Exercise input:
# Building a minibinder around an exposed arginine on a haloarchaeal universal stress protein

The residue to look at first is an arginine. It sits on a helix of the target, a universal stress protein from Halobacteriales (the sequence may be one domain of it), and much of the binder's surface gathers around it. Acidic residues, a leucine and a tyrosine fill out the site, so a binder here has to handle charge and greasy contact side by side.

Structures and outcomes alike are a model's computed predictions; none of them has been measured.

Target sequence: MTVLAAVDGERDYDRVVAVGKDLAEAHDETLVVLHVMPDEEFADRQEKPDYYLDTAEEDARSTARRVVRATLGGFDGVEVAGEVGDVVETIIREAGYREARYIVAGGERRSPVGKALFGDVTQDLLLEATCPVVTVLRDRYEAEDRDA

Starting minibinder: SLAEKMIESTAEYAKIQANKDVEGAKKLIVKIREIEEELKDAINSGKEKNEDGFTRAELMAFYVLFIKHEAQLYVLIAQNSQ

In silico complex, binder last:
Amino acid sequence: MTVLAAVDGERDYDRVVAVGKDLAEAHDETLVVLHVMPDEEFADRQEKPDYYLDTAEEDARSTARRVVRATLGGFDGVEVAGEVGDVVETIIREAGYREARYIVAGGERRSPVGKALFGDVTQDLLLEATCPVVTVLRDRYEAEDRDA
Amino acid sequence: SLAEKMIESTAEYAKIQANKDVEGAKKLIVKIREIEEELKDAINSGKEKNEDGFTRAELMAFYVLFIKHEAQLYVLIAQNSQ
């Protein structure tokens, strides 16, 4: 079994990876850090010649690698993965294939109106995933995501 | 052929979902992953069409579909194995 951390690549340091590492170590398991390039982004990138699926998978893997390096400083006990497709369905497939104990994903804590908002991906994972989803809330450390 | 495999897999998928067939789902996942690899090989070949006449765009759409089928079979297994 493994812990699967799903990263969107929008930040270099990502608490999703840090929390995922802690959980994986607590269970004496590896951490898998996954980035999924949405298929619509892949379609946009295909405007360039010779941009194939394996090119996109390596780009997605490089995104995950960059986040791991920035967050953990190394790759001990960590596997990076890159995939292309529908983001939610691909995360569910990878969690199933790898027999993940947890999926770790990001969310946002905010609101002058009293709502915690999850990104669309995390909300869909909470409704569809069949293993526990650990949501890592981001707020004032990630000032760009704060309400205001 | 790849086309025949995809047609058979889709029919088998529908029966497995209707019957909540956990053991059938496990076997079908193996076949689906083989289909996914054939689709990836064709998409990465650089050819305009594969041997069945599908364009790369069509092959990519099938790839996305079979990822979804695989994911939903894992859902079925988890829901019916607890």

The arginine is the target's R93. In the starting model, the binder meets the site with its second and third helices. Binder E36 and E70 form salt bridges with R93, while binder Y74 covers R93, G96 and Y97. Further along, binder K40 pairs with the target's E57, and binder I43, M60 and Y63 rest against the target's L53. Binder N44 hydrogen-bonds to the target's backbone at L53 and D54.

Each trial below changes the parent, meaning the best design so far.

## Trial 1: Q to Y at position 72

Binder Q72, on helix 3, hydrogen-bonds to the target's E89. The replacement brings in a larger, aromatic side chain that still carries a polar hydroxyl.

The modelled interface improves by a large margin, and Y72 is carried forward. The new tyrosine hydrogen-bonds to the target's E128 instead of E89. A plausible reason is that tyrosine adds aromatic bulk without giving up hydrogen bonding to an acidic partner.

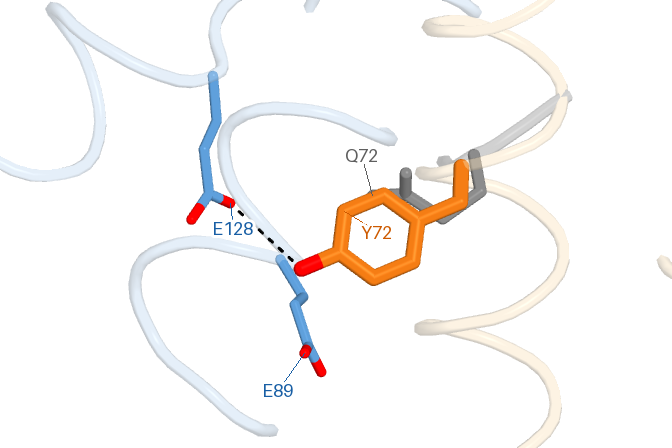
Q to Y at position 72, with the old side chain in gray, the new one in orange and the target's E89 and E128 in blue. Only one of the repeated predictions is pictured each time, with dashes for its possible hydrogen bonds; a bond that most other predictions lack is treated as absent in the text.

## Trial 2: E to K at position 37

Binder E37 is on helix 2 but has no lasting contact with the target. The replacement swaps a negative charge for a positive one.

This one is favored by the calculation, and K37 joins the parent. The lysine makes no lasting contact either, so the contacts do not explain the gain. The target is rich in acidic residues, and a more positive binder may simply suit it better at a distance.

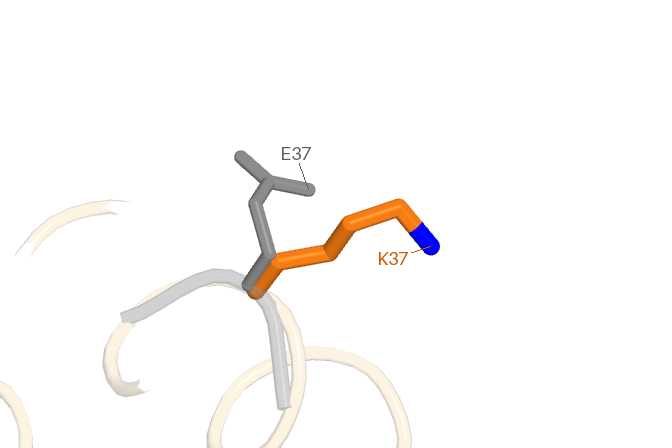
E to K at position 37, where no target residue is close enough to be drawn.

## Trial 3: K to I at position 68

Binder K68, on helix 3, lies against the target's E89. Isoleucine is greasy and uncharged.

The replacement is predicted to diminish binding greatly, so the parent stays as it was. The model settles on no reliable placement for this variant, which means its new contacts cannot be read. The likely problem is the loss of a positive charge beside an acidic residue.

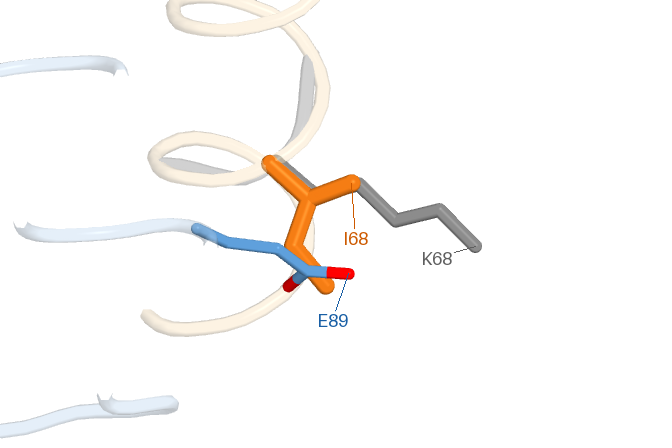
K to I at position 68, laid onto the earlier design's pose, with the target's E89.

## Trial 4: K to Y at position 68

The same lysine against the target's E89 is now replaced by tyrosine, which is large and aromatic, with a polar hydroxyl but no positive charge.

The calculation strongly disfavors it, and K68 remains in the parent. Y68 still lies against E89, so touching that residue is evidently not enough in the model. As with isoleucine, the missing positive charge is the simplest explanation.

What to do: Set the records down again exactly, and omit any picture in them.

Answer for this exercise:
# Building a minibinder around an exposed arginine on a haloarchaeal universal stress protein

The residue to look at first is an arginine. It sits on a helix of the target, a universal stress protein from Halobacteriales (the sequence may be one domain of it), and much of the binder's surface gathers around it. Acidic residues, a leucine and a tyrosine fill out the site, so a binder here has to handle charge and greasy contact side by side.

Structures and outcomes alike are a model's computed predictions; none of them has been measured.

Target sequence: MTVLAAVDGERDYDRVVAVGKDLAEAHDETLVVLHVMPDEEFADRQEKPDYYLDTAEEDARSTARRVVRATLGGFDGVEVAGEVGDVVETIIREAGYREARYIVAGGERRSPVGKALFGDVTQDLLLEATCPVVTVLRDRYEAEDRDA

Starting minibinder: SLAEKMIESTAEYAKIQANKDVEGAKKLIVKIREIEEELKDAINSGKEKNEDGFTRAELMAFYVLFIKHEAQLYVLIAQNSQ

In silico complex, binder last:
Amino acid sequence: MTVLAAVDGERDYDRVVAVGKDLAEAHDETLVVLHVMPDEEFADRQEKPDYYLDTAEEDARSTARRVVRATLGGFDGVEVAGEVGDVVETIIREAGYREARYIVAGGERRSPVGKALFGDVTQDLLLEATCPVVTVLRDRYEAEDRDA
Amino acid sequence: SLAEKMIESTAEYAKIQANKDVEGAKKLIVKIREIEEELKDAINSGKEKNEDGFTRAELMAFYVLFIKHEAQLYVLIAQNSQ
């Protein structure tokens, strides 16, 4: 079994990876850090010649690698993965294939109106995933995501 | 052929979902992953069409579909194995 951390690549340091590492170590398991390039982004990138699926998978893997390096400083006990497709369905497939104990994903804590908002991906994972989803809330450390 | 495999897999998928067939789902996942690899090989070949006449765009759409089928079979297994 493994812990699967799903990263969107929008930040270099990502608490999703840090929390995922802690959980994986607590269970004496590896951490898998996954980035999924949405298929619509892949379609946009295909405007360039010779941009194939394996090119996109390596780009997605490089995104995950960059986040791991920035967050953990190394790759001990960590596997990076890159995939292309529908983001939610691909995360569910990878969690199933790898027999993940947890999926770790990001969310946002905010609101002058009293709502915690999850990104669309995390909300869909909470409704569809069949293993526990650990949501890592981001707020004032990630000032760009704060309400205001 | 790849086309025949995809047609058979889709029919088998529908029966497995209707019957909540956990053991059938496990076997079908193996076949689906083989289909996914054939689709990836064709998409990465650089050819305009594969041997069945599908364009790369069509092959990519099938790839996305079979990822979804695989994911939903894992859902079925988890829901019916607890």

The arginine is the target's R93. In the starting model, the binder meets the site with its second and third helices. Binder E36 and E70 form salt bridges with R93, while binder Y74 covers R93, G96 and Y97. Further along, binder K40 pairs with the target's E57, and binder I43, M60 and Y63 rest against the target's L53. Binder N44 hydrogen-bonds to the target's backbone at L53 and D54.

Each trial below changes the parent, meaning the best design so far.

## Trial 1: Q to Y at position 72

Binder Q72, on helix 3, hydrogen-bonds to the target's E89. The replacement brings in a larger, aromatic side chain that still carries a polar hydroxyl.

The modelled interface improves by a large margin, and Y72 is carried forward. The new tyrosine hydrogen-bonds to the target's E128 instead of E89. A plausible reason is that tyrosine adds aromatic bulk without giving up hydrogen bonding to an acidic partner.

Q to Y at position 72, with the old side chain in gray, the new one in orange and the target's E89 and E128 in blue. Only one of the repeated predictions is pictured each time, with dashes for its possible hydrogen bonds; a bond that most other predictions lack is treated as absent in the text.

## Trial 2: E to K at position 37

Binder E37 is on helix 2 but has no lasting contact with the target. The replacement swaps a negative charge for a positive one.

This one is favored by the calculation, and K37 joins the parent. The lysine makes no lasting contact either, so the contacts do not explain the gain. The target is rich in acidic residues, and a more positive binder may simply suit it better at a distance.

E to K at position 37, where no target residue is close enough to be drawn.

## Trial 3: K to I at position 68

Binder K68, on helix 3, lies against the target's E89. Isoleucine is greasy and uncharged.

The replacement is predicted to diminish binding greatly, so the parent stays as it was. The model settles on no reliable placement for this variant, which means its new contacts cannot be read. The likely problem is the loss of a positive charge beside an acidic residue.

K to I at position 68, laid onto the earlier design's pose, with the target's E89.

## Trial 4: K to Y at position 68

The same lysine against the target's E89 is now replaced by tyrosine, which is large and aromatic, with a polar hydroxyl but no positive charge.

The calculation strongly disfavors it, and K68 remains in the parent. Y68 still lies against E89, so touching that residue is evidently not enough in the model. As with isoleucine, the missing positive charge is the simplest explanation.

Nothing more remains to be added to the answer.